赵风一把捂住伙伴的嘴巴,警惕的左右看了看,见没人注意两人,方压低声音道:“此地不宜久留,快走……”
两人迅速出了外城,消失不见。
……
天色逐渐暗下来,程远志独自待在城楼上,用了很长时间,才将失望的情绪释放掉。
稍后,他抬头望了会黑漆漆的夜空,自语道:
“系统大大,给条明路吧,我命里很缺赵云啊。”
“没有他,我睡不安稳……”
系统没有回应。
自从上次置系统于不顾后,系统就再没出现过,无论程远志如何呼唤,威逼利诱,都石沉大海。

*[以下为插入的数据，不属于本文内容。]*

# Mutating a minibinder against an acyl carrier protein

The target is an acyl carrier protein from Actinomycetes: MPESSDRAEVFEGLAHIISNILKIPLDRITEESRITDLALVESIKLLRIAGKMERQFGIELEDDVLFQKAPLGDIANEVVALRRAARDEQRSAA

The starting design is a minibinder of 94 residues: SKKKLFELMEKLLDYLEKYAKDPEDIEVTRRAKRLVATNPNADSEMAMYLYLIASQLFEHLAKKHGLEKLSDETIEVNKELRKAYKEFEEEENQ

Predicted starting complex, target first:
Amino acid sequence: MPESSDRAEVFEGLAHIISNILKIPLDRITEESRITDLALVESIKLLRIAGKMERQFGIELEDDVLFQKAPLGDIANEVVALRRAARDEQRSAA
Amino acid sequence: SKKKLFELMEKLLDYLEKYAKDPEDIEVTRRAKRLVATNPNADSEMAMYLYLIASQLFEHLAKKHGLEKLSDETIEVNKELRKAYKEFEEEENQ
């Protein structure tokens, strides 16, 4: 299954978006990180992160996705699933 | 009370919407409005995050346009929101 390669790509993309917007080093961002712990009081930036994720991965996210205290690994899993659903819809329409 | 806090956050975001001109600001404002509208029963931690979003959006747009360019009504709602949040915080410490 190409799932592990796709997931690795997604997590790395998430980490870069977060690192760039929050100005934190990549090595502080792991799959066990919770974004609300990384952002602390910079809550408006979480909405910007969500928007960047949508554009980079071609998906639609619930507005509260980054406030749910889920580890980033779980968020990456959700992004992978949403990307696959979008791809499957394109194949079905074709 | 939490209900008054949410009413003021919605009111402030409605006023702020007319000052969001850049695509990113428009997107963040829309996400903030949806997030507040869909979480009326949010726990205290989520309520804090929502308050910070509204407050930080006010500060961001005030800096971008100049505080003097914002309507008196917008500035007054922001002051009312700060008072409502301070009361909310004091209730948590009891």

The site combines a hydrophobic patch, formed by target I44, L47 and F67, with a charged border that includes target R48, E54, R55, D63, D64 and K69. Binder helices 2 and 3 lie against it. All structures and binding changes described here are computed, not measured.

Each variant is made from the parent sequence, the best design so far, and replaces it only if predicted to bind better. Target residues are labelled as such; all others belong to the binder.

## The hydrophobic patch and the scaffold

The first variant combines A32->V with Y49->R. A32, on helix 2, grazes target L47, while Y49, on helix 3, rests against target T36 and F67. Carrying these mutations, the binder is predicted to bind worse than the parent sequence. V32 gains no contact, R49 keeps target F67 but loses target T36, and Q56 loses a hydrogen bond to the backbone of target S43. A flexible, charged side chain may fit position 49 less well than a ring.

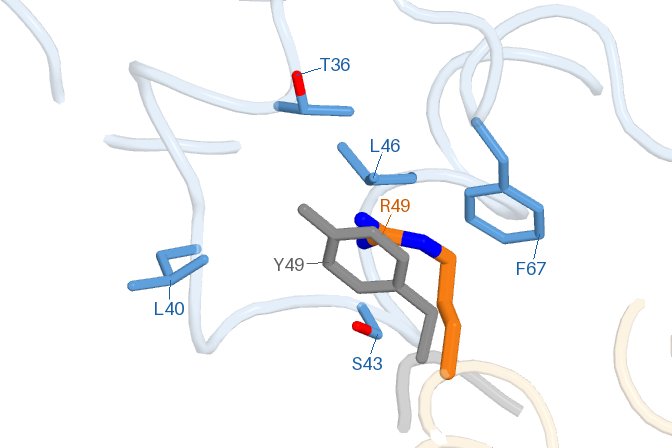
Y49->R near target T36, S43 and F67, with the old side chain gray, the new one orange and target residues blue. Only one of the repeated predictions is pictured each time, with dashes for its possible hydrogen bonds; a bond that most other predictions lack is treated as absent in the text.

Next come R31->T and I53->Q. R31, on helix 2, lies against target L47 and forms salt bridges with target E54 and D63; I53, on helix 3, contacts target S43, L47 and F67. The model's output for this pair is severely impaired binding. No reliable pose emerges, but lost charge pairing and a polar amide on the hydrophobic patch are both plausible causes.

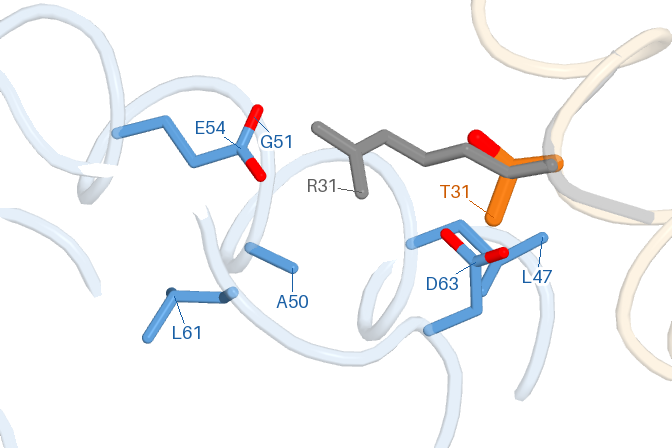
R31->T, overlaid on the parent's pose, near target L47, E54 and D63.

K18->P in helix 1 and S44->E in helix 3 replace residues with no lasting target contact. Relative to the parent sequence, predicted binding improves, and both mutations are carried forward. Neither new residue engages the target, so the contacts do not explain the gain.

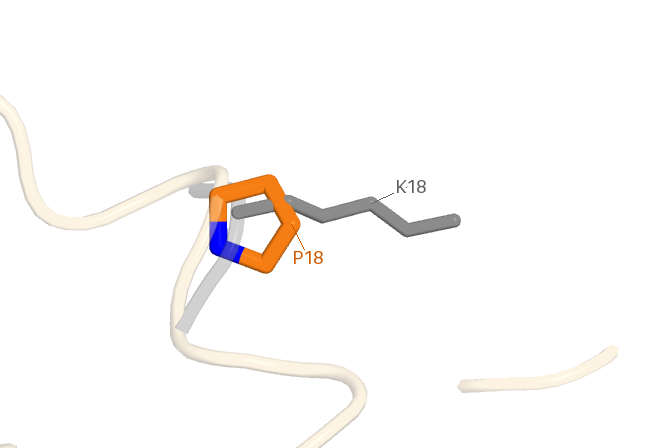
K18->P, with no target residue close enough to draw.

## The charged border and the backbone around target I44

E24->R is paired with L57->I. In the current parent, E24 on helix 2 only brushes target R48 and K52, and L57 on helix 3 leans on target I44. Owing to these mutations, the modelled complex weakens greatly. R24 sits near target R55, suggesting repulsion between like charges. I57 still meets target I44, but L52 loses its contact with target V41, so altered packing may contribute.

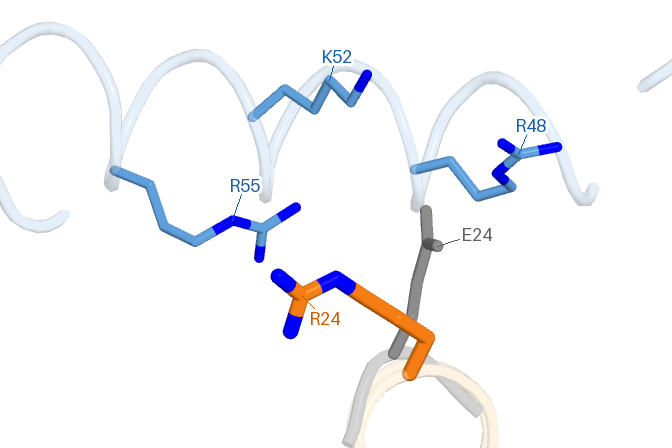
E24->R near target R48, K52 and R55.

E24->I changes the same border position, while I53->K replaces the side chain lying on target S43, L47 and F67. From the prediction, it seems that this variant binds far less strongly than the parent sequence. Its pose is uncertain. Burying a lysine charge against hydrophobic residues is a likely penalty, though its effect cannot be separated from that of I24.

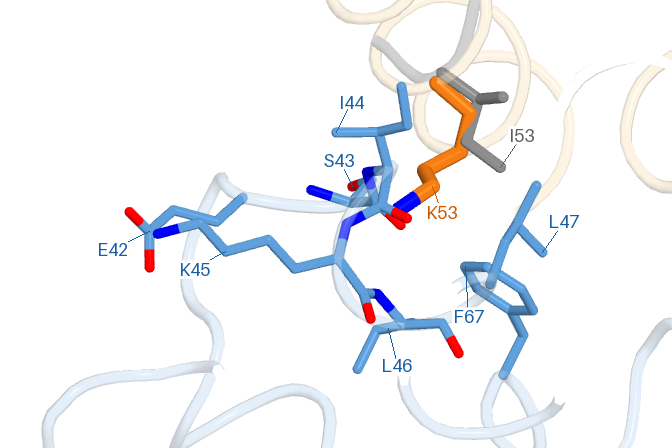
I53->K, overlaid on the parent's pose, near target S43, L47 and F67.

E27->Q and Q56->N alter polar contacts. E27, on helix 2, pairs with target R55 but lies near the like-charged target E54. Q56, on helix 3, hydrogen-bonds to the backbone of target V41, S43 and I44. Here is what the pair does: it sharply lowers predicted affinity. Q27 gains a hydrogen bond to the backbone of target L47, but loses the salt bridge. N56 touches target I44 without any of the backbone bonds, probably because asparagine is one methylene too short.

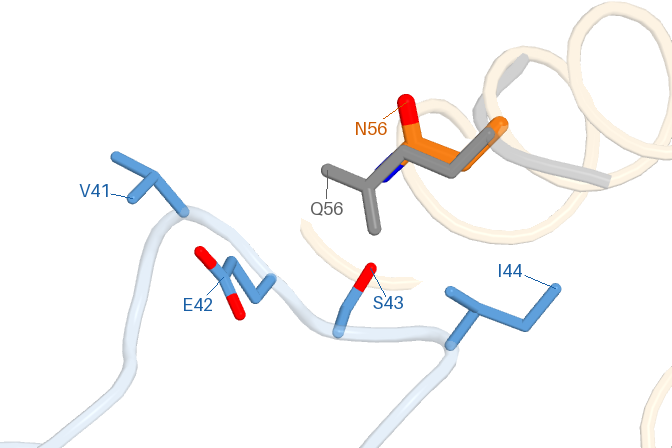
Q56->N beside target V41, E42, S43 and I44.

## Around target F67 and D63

于是他就猜测,自己很有可能永远、永远失去了系统,以及剩余那一次复活机会。
这真是一个令人悲伤的猜测。
城中火光粼粼。
黑山军部众在外城通往内城的街道上点起了一堆堆篝火,用来轮值的时候取暖。
半夜的时候,中山国派来的援军终于在臧旻的率领下姗姗来迟。
兵力不占优势,臧旻没有立即攻城,而是在城外十里扎营,等候天明。
此行,他不但带来了4000兵士,还派人50里外的安喜县调兵。
安喜县隶属中山郡,虽只有五百兵,可臧旻知道县尉姓刘,兄弟三人都是平定黄巾的勇士。
邀请来当炮灰……助阵再好不过了。
经过这几年官场的浮浮沉沉,臧旻早就明白“背黑锅你来,送死也是你去,功劳都是我的”的终极奥义。
他暗赞自己,居然想出让安喜县尉来助阵的好法子。
若救援成功,功劳是他臧旻的。若救援失败,黑锅就是那三兄弟的。
………
今夜月亮迟迟没有出来,城外黑漆漆一片。
不过,十里外的火光隐约可见,引来了程远志等人驻足窥探。
张扬紧挨着程远志,担忧说道:“大帅,我军进城后秋毫无犯,且还管饭,今日加入的人有点多,都是年轻小伙……”
“有点多是多少?”
“五千多,现在我部众已有万人。”
“嗯,这是好事。”
“可是大帅,此城颇穷,粮食不多了,要不要把百姓的粮食给……”
张扬说着,伸出一只手,缓缓收成拳头状。
“哦,粮食不多了?”程远志眼神一亮:“速唤杨丑来见。”
传令兵领命,连忙去寻杨丑。
结果没能如愿。
今日攻破常山郡,各部论功行赏,粮草官功劳仅次主力攻城部队,被赏赐了许多酒肉,杨丑喝的酩酊大醉,怎么唤都醒不来。
传令兵举着火把,无语的看着这个黑山军九大首领之一。
真是酒囊饭袋……
杨丑的亲兵两手一摊,一脸无奈提议道:“不如把首领抬过去吧?”
“也只好如此了。”
传令兵挥手召来几个兵士,抬起杨丑直奔外城。
新春未至,冬寒犹在。
夜间冷风一吹,杨丑打了个哆嗦,醒了过来,睁开眼,见程远志和张扬正神色严肃的望过来。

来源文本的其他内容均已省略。